AHIP (America’s Health Insurance Plans)
November 19, 2008
From the Summary of AHIP’s Proposal to Guarantee Coverage for Pre-existing Conditions and Promote Affordability in the Individual Insurance Market:
* Promote affordability by providing refundable, advanceable tax credits for moderate-income individuals and working families
http://www.ahip.org/content/pressrelease.aspx?docid=25068
And…
Health Care Reform: An Economic Perspective
Testimony of Uwe Reinhardt, Ph.D.
U.S. Senate Finance Committee
November 19, 2008
Appendix A
A clear distinction is made between the task of collecting the funds in an insurance pool from that of disbursing funds to the providers of health care. One should always treat these two facets separately when thinking about health care reform, because any financing system for health care could be coupled with any number of alternate disbursement systems. (Journal of American Health Policy, May/June 1993)
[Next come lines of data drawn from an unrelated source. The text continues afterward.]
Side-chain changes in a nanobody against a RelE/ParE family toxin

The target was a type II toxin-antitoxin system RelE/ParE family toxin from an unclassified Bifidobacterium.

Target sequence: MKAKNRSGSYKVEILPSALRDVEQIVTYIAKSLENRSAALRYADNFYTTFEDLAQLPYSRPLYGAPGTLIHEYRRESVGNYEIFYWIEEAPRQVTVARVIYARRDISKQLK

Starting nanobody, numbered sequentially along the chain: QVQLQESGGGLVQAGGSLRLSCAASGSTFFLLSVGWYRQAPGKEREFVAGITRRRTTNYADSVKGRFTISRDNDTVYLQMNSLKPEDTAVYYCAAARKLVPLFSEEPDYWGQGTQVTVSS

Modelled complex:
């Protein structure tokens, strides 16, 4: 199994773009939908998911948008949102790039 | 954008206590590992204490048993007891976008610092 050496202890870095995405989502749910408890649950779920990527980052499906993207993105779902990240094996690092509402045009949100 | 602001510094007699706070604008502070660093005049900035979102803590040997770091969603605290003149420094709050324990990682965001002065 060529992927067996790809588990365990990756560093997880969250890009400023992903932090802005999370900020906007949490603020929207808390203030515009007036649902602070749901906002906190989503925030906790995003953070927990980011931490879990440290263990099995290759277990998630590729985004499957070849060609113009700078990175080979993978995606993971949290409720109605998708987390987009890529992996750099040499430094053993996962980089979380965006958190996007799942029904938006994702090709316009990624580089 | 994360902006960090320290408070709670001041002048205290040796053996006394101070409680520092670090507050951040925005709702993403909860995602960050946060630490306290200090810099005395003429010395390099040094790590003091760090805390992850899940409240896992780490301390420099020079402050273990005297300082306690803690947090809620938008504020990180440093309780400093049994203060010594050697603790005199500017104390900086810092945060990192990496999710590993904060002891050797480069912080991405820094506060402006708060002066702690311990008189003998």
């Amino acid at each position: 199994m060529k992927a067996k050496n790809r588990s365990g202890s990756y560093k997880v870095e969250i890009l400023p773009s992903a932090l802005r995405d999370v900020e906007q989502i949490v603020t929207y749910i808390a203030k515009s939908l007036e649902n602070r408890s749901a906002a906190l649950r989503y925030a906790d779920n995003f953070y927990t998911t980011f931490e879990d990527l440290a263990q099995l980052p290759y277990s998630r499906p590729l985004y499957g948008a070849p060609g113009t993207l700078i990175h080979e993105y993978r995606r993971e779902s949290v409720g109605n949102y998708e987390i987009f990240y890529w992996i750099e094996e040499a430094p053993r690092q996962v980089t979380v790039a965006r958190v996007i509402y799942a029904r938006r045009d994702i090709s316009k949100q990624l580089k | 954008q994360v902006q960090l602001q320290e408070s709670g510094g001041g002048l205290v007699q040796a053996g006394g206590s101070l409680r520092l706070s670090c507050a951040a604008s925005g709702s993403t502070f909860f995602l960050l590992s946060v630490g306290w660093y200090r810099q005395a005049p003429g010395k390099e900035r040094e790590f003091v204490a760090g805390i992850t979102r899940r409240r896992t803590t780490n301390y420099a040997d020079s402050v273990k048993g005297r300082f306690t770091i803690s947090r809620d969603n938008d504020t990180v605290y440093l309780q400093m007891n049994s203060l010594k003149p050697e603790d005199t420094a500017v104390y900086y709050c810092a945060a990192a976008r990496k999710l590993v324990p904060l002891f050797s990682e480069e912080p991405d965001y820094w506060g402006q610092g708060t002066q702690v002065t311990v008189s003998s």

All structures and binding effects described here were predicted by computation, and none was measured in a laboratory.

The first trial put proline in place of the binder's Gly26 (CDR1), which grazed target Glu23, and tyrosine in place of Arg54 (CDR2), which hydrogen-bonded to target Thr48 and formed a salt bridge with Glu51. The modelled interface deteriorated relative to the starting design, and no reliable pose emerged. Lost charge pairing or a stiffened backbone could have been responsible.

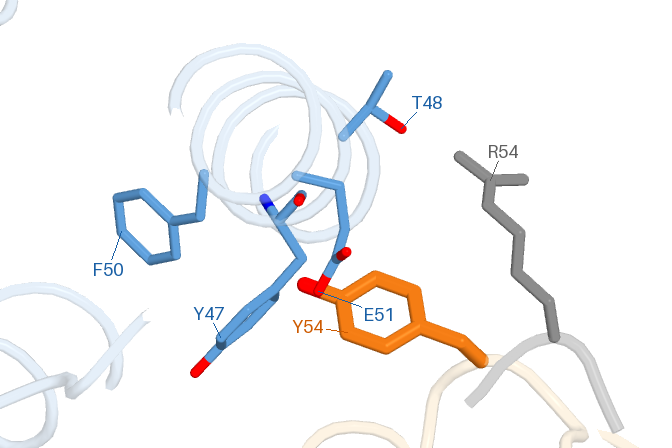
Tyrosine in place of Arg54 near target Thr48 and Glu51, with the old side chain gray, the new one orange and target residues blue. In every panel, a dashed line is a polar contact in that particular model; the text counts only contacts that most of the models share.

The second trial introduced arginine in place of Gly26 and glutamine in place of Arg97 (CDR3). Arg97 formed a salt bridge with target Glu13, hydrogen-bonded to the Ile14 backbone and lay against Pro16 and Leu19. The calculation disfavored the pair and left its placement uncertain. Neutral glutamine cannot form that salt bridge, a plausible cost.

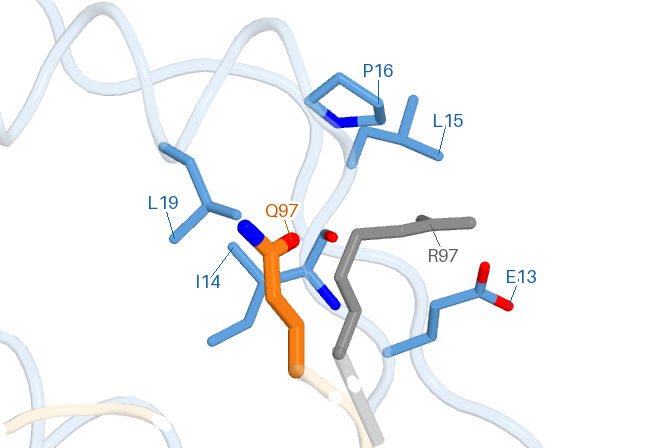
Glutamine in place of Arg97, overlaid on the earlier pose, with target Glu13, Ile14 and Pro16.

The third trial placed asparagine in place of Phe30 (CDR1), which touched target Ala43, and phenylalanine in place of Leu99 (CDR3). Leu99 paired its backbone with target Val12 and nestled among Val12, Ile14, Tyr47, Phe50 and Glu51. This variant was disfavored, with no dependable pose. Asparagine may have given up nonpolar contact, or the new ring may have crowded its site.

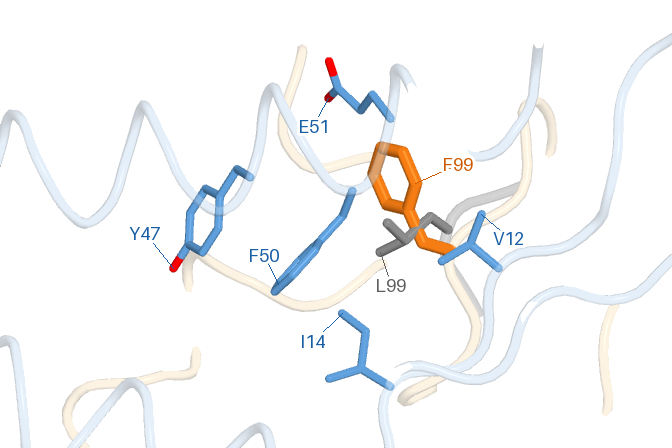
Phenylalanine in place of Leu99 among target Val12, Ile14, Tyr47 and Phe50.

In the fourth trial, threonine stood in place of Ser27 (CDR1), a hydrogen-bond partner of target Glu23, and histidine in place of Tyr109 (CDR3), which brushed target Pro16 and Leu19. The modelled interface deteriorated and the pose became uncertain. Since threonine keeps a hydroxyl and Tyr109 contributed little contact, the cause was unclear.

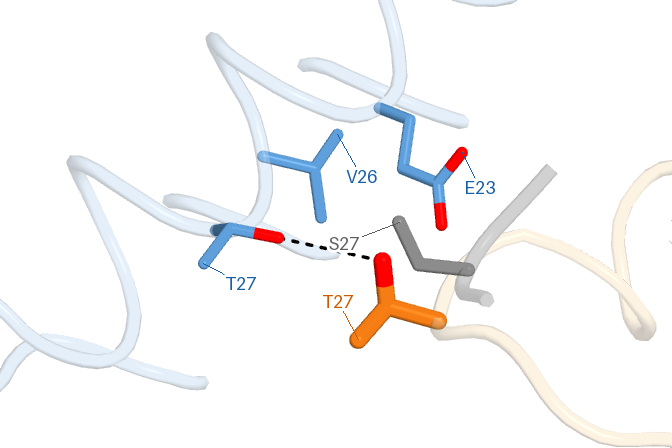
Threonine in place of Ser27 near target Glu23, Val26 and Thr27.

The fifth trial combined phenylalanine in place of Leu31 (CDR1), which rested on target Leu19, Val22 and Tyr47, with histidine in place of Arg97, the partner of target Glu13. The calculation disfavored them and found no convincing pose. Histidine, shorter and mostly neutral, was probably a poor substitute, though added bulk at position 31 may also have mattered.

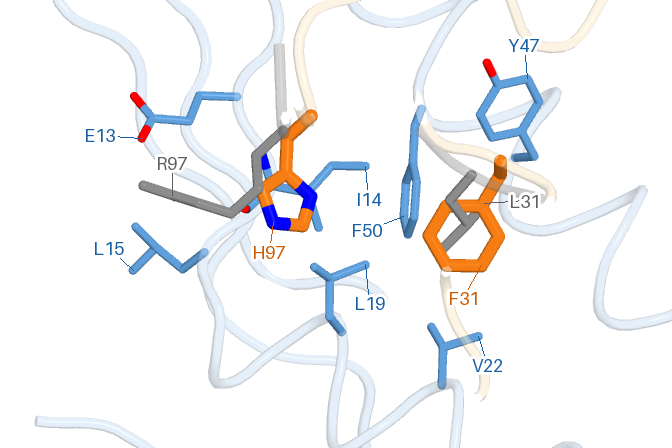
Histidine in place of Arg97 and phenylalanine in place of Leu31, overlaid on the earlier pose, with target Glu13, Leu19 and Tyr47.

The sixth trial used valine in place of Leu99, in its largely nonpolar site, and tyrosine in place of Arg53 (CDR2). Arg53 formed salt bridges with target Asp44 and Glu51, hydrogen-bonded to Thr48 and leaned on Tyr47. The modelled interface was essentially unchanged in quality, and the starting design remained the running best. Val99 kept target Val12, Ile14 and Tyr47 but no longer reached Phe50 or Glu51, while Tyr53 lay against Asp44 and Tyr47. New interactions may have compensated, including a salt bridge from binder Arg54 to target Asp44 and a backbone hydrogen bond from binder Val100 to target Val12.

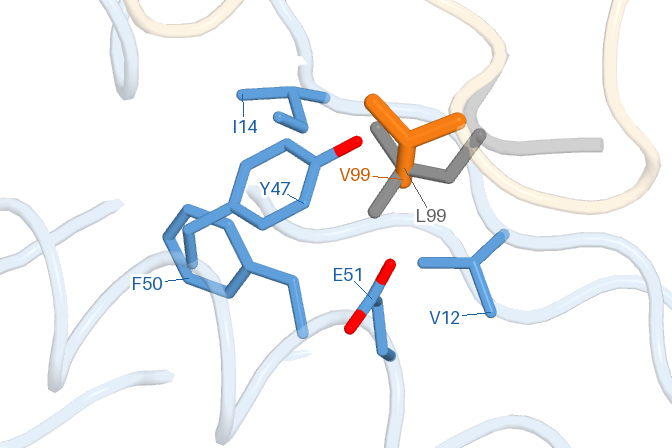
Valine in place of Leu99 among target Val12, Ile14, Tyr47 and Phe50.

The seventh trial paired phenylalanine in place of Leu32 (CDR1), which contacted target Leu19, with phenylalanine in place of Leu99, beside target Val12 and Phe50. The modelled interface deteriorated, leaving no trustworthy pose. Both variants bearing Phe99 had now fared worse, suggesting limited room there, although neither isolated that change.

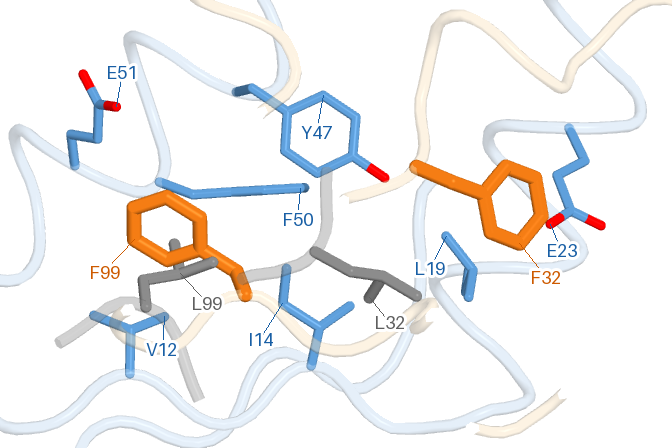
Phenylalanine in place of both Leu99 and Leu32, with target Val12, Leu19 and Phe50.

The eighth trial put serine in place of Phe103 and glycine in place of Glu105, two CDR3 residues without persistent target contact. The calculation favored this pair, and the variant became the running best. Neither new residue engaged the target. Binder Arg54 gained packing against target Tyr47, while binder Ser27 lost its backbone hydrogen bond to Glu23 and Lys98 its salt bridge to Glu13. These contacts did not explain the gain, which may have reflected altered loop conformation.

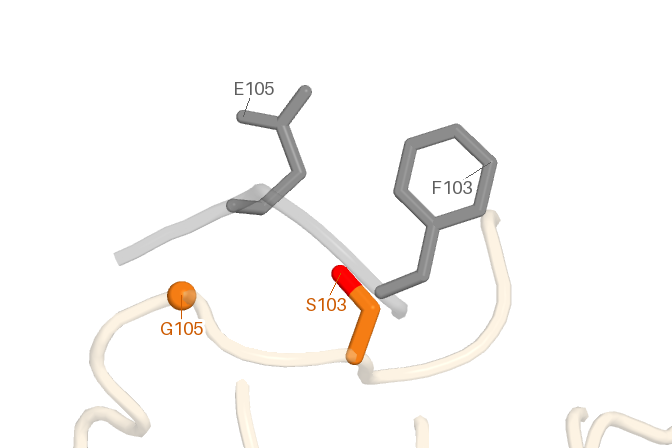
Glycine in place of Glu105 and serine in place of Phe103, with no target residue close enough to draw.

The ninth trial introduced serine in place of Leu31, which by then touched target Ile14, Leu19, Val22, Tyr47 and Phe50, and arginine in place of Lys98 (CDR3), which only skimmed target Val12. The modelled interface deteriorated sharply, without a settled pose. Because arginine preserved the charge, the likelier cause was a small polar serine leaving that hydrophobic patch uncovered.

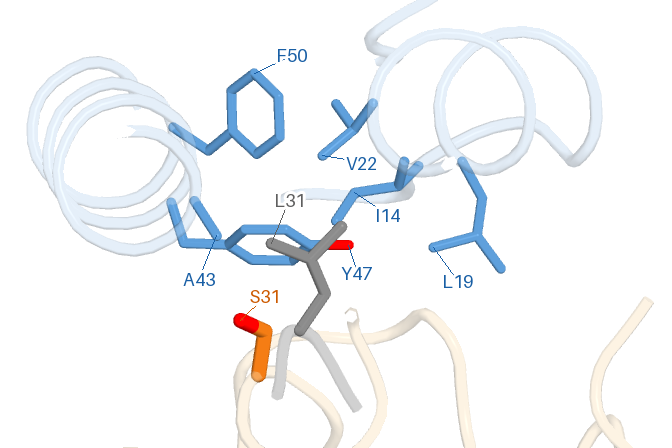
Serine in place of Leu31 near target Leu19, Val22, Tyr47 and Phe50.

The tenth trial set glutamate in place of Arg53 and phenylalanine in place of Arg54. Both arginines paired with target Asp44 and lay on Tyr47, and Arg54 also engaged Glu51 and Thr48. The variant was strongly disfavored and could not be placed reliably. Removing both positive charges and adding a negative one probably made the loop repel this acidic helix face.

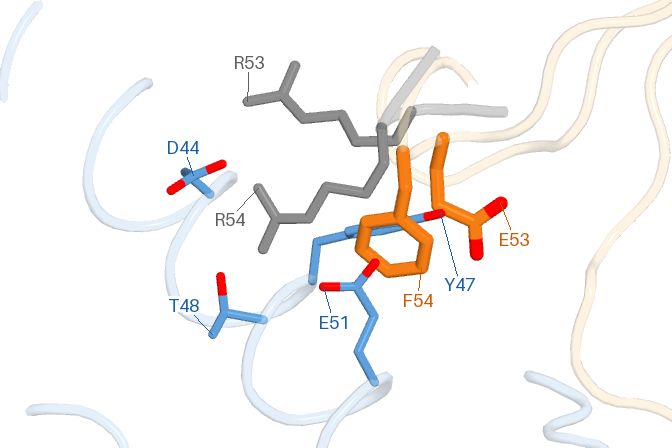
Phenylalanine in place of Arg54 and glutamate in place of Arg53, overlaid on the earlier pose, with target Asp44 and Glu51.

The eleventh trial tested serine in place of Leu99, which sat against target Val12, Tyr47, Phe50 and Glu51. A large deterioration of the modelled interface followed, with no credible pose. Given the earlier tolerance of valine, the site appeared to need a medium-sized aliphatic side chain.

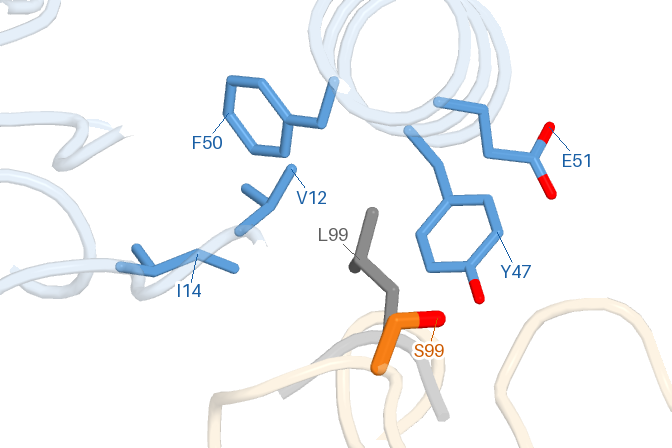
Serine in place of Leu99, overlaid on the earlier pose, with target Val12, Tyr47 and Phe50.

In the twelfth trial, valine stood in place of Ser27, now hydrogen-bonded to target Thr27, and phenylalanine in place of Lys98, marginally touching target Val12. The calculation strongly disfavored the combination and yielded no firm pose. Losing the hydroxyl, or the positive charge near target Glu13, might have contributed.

http://finance.senate.gov/hearings/testimony/2008test/111908urtest.pdf
This quote from AHIP was buried in another Quote of the Day last week, but it is being repeated here because of its importance in the health reform dialogue.
AHIP has now explicitly acknowledged what single payer supporters have been saying for some time. Private health plans are no longer affordable for “moderate-income individuals and working families.” To maintain the viability of the private insurance market, AHIP is recommending tax subsidies to help purchase the plans.
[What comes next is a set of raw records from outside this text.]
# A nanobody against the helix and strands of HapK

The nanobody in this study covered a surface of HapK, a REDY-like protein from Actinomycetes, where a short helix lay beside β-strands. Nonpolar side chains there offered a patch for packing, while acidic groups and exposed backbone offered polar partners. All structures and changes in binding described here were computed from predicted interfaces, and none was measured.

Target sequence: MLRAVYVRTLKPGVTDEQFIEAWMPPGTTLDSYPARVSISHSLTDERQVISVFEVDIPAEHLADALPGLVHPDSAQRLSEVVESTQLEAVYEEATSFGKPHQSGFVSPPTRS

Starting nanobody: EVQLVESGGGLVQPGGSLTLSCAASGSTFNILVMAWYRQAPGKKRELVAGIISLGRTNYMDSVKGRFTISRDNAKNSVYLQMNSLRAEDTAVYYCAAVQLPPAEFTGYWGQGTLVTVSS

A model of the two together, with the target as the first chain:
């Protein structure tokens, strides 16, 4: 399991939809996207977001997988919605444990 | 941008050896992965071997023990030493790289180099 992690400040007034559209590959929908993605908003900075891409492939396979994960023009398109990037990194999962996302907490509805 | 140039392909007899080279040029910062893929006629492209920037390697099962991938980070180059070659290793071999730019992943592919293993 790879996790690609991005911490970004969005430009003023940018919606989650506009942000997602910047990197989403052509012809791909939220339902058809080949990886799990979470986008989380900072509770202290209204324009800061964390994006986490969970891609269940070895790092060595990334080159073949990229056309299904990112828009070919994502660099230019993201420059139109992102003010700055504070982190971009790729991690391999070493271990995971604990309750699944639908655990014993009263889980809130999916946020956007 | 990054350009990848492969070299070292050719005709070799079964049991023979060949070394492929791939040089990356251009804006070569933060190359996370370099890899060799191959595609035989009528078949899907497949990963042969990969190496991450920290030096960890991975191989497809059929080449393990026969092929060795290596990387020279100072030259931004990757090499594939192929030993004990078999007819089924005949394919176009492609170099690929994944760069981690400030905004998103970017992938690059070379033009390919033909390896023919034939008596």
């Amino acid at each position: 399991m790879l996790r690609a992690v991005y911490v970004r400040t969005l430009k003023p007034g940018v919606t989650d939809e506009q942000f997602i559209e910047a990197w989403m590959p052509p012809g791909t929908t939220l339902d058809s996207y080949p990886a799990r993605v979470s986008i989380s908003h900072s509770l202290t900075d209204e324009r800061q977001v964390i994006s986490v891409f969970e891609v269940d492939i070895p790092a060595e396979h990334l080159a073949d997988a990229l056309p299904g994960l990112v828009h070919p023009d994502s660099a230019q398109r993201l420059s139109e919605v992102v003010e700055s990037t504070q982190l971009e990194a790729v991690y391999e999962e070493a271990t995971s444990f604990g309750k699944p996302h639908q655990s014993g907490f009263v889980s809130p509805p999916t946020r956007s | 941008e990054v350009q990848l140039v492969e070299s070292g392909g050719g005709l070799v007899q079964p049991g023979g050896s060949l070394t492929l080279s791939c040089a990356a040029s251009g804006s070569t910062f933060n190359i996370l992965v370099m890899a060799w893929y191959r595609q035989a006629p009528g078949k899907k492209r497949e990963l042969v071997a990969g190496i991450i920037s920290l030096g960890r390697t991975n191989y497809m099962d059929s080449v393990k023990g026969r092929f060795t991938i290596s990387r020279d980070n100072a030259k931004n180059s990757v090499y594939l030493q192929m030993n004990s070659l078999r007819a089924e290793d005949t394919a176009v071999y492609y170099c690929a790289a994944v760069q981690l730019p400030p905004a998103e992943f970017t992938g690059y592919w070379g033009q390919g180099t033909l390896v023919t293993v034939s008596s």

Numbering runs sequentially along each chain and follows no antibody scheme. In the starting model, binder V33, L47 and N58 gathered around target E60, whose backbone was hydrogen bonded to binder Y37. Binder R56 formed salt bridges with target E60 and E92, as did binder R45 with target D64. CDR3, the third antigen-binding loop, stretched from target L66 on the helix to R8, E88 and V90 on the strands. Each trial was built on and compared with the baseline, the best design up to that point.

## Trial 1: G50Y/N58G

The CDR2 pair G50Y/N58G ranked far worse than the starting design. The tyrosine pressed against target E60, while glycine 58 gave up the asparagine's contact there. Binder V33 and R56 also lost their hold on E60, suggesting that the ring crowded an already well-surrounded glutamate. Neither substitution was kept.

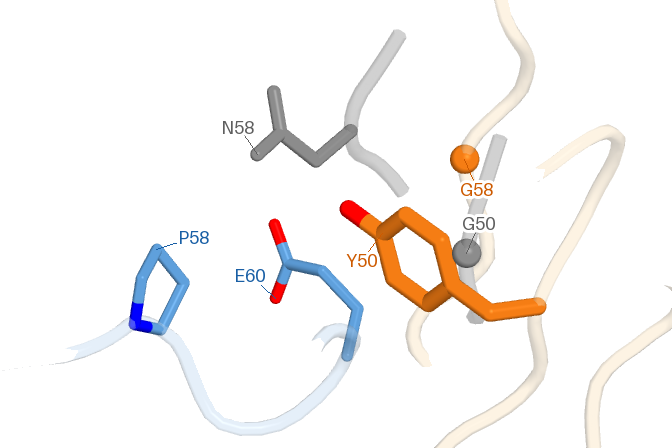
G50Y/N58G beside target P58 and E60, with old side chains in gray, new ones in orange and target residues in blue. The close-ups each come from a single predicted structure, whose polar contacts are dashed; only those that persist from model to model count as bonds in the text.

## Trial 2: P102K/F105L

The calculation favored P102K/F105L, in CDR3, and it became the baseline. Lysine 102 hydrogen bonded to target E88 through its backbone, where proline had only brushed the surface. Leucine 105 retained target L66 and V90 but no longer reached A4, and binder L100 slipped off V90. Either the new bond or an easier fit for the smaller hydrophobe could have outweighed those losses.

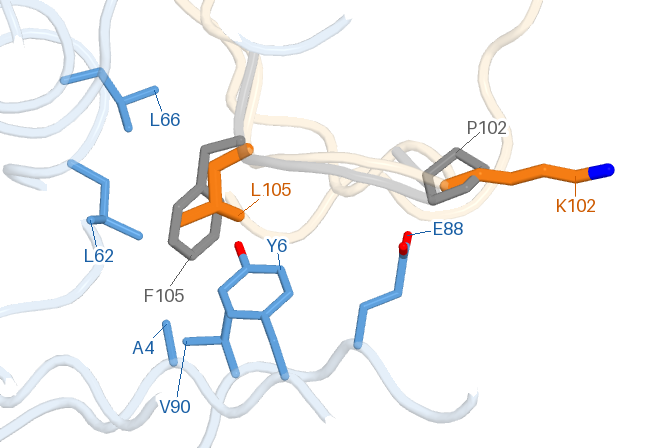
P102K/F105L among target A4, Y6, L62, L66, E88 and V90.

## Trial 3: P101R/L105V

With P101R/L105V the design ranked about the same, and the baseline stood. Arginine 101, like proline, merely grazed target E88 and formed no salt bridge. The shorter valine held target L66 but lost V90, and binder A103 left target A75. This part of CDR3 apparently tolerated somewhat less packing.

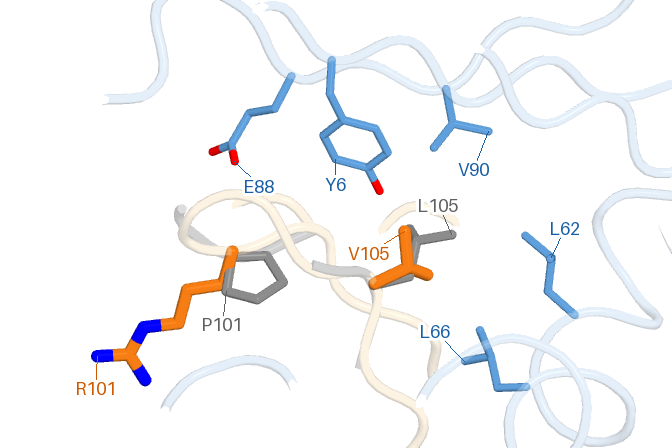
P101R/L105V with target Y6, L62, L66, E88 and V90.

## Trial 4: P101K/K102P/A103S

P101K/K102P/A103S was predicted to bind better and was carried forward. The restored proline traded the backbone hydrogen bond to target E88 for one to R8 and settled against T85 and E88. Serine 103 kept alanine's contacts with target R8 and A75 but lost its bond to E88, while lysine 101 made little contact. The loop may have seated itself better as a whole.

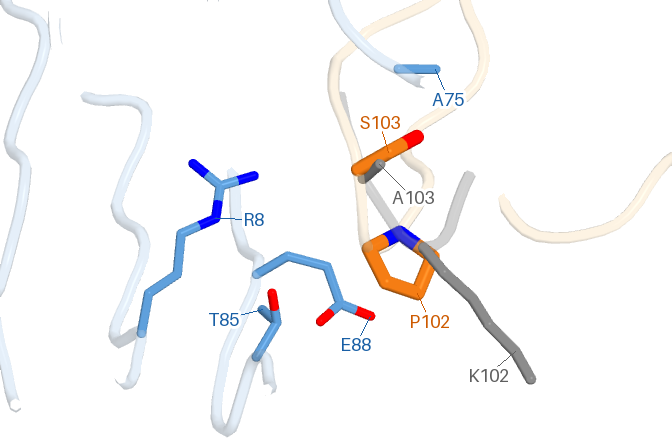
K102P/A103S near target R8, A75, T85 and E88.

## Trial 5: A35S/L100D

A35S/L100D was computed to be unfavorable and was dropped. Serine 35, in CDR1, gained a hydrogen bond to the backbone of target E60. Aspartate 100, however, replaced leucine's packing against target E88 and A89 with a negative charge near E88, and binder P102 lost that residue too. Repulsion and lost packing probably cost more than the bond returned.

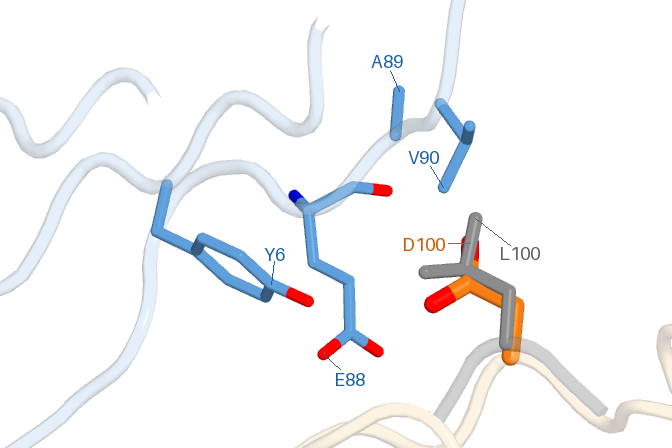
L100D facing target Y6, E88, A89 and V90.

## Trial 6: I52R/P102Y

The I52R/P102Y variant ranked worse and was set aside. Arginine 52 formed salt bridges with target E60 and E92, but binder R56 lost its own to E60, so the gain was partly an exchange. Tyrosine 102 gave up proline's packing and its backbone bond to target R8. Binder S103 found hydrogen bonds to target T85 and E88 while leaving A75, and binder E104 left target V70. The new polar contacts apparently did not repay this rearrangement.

Assuming that we are serious about including everyone in our health care system, why should we go to such extremes to assign a specific actuarial value for the insurance for each person in the United States, and then collect an individual premium that reflects that actuarial value (whether that premium is collected from the individual or from the employer on behalf of the individual), especially when that premium must now be modified by tax policies tailored to specific individuals?
Uwe Reinhardt states in an appendix to his testimony before the Senate Finance Committee, “A clear distinction is made between the task of collecting the funds in an insurance pool from that of disbursing funds to the providers of health care.”
In another quote this week, Uwe Reinhardt also stated, “The question is how long American health policy makers, and particularly the leaders of our private health insurance, can justify this enormous and costly administrative burden to the American people and to the harried providers of health care.”
Although we support an administratively efficient public single payer to disburse the funds, others point out that it can also be done by private health plans functioning as a social insurance model (though at higher costs with some sacrifice in equity, which will not be discussed here). What is most important is that the financing of the universal risk pool be a separate process based on ability to pay rather than based on the actuarial value of the benefits.
If those now planning our health care future behind closed doors were to grasp this concept, it would certainly simplify their process. As Dr. Reinhardt has suggested, the contribution wouldn’t need to be through a tax. It could be through an income-adjusted premium paid in a different section of the tax return.
Okay. Maybe that’s just playing with labels. The point is that a universal risk pool, funded equitably based on ability to pay, would achieve what we all profess to be our goal: affordable health care for each individual. Once we get that right we can move on to defining the most efficient method of disbursing funds.